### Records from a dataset
= = =

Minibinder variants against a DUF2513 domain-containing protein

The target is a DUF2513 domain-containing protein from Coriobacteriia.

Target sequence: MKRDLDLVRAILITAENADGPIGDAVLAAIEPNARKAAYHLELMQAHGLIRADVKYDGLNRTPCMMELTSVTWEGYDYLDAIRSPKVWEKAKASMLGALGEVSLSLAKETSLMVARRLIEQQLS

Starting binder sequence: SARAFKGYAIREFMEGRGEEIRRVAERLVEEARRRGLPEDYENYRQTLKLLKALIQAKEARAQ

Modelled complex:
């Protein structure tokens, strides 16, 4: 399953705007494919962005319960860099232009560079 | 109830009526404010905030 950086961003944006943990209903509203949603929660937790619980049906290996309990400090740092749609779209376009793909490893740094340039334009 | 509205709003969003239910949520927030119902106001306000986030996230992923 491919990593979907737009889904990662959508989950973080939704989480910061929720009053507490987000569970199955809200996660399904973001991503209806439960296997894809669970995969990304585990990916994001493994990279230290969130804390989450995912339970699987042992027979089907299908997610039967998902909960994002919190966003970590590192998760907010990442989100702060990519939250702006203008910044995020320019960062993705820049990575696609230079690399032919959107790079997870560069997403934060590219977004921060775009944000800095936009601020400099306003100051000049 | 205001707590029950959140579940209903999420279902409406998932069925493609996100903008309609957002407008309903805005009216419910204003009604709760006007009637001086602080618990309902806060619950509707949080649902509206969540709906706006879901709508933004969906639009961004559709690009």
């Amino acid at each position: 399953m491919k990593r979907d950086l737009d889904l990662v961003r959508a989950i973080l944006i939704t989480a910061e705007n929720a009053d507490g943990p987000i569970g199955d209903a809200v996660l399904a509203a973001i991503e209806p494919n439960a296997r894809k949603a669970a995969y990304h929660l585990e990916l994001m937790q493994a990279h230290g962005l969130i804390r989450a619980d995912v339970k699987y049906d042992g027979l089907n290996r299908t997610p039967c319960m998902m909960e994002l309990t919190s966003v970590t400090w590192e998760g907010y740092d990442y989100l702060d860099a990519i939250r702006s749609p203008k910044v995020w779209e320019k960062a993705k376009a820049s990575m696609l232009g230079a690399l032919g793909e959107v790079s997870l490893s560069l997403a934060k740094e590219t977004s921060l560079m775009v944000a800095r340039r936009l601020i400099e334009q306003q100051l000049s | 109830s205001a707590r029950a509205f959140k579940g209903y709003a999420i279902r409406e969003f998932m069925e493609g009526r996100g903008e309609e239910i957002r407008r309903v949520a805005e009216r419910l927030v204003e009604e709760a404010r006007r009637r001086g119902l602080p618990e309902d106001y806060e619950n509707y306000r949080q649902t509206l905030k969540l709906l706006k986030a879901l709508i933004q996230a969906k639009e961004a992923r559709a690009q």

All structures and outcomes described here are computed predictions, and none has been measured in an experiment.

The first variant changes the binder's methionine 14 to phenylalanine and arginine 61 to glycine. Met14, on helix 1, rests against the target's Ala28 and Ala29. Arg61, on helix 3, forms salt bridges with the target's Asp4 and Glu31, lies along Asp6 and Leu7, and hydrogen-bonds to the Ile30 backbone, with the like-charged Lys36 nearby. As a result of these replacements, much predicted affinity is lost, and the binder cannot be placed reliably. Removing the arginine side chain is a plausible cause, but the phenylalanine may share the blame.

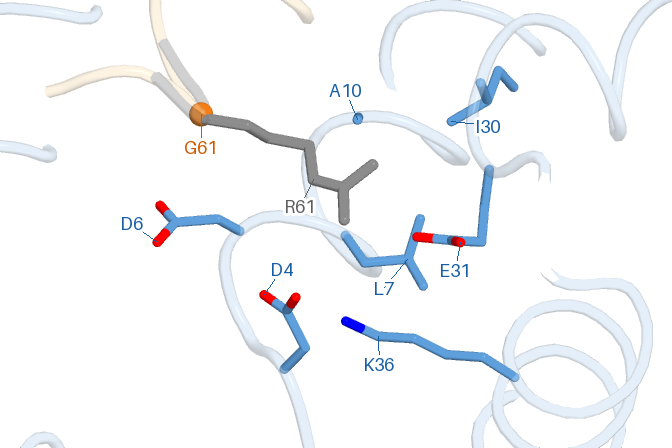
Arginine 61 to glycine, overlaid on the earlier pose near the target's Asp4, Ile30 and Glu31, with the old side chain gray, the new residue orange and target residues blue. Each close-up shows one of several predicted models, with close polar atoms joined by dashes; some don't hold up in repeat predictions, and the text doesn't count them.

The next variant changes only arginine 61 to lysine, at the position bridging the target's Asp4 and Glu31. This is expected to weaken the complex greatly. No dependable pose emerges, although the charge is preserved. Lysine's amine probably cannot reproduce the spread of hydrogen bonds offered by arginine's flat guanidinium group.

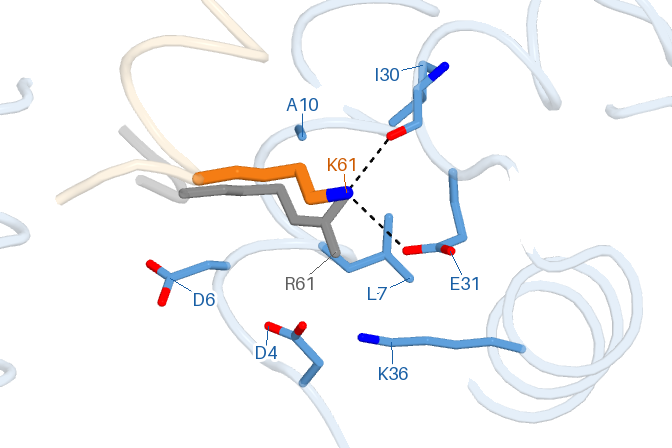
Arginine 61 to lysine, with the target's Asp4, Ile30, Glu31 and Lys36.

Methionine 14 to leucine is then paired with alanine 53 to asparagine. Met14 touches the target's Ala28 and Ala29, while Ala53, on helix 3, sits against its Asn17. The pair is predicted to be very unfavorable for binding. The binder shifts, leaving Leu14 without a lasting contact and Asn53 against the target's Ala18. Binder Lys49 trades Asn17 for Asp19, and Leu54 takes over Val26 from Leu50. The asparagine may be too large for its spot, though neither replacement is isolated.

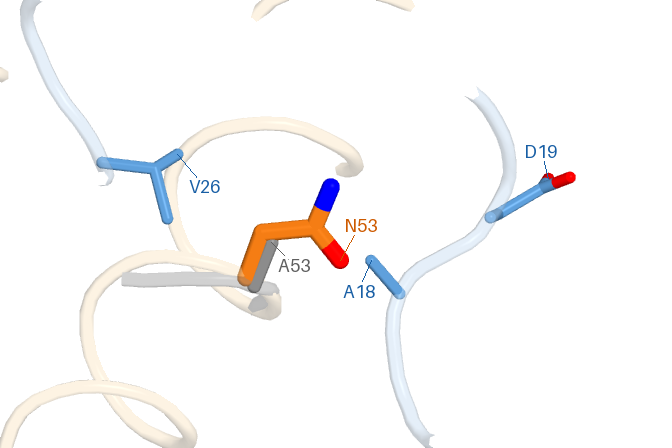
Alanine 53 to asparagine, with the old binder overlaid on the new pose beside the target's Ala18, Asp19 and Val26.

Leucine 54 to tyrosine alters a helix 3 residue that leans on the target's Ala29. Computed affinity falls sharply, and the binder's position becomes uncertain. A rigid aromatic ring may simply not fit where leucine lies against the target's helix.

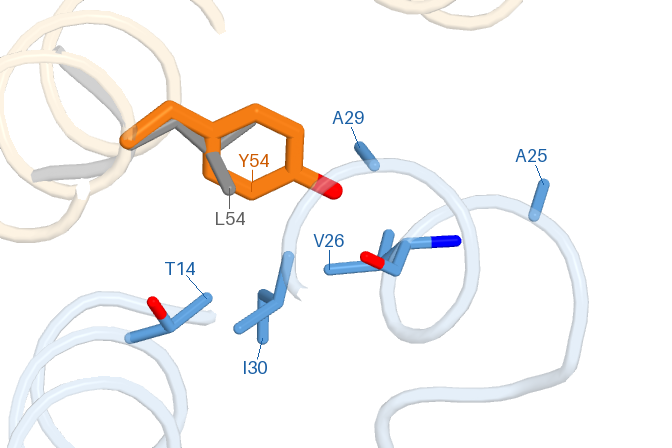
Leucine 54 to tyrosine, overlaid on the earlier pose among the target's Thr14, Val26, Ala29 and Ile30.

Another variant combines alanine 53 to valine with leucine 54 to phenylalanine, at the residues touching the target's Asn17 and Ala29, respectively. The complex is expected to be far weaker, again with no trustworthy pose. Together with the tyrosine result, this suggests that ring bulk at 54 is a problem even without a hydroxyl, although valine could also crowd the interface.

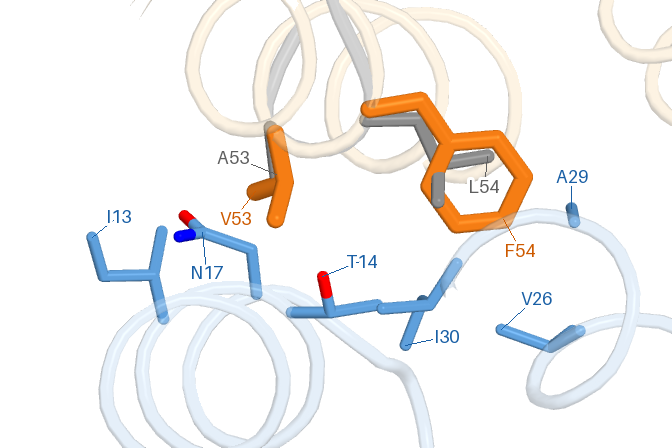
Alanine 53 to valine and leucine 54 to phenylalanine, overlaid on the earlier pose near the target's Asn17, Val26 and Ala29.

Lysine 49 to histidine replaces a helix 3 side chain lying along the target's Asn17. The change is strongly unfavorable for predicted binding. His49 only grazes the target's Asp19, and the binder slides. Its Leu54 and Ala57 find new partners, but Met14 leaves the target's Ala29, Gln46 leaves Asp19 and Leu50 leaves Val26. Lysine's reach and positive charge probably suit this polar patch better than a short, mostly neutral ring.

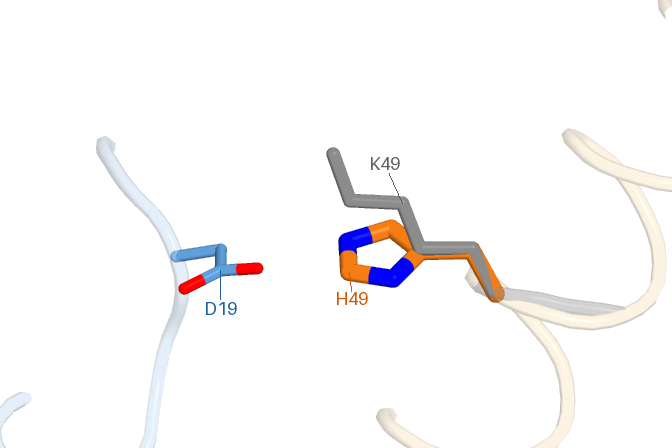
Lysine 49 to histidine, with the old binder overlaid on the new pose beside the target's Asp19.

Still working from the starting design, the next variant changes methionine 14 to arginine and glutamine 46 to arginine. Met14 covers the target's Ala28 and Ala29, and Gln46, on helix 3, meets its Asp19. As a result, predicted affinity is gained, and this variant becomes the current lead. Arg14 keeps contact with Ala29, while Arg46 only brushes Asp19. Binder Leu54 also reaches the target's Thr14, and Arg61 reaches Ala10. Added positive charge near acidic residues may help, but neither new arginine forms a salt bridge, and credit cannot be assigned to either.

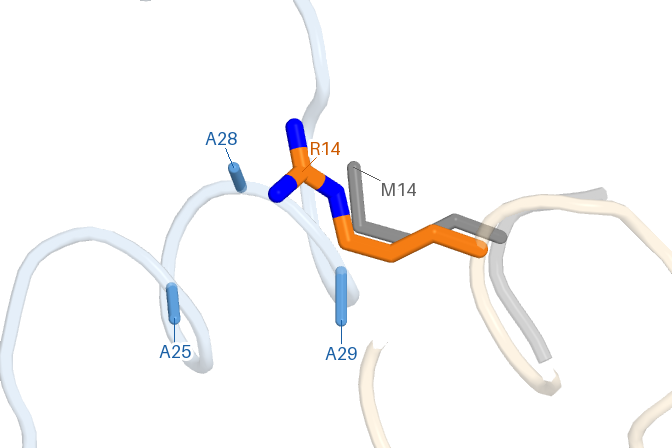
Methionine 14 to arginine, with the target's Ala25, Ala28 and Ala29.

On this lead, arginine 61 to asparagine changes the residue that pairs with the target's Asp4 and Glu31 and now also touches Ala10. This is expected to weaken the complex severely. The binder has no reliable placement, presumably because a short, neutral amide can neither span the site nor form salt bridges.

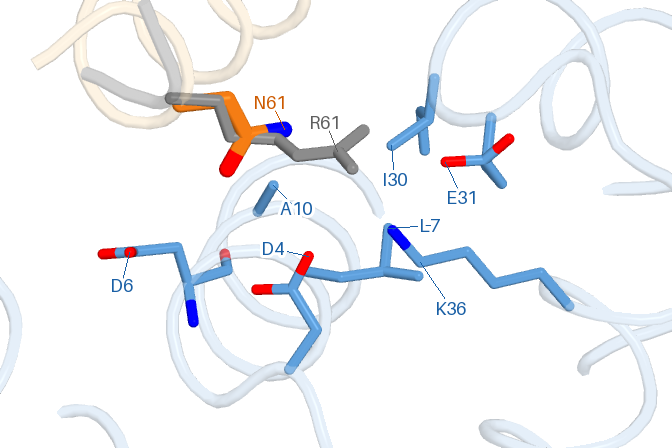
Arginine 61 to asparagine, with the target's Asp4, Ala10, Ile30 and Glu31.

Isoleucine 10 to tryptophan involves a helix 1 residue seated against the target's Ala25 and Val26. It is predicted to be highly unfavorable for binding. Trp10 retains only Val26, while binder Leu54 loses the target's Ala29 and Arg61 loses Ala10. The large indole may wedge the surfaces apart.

= = =

### How to complete this task
Which lines above include "predictions"? Show each of them by copying it.

### Answer
All structures and outcomes described here are computed predictions, and none has been measured in an experiment.
Arginine 61 to glycine, overlaid on the earlier pose near the target's Asp4, Ile30 and Glu31, with the old side chain gray, the new residue orange and target residues blue. Each close-up shows one of several predicted models, with close polar atoms joined by dashes; some don't hold up in repeat predictions, and the text doesn't count them.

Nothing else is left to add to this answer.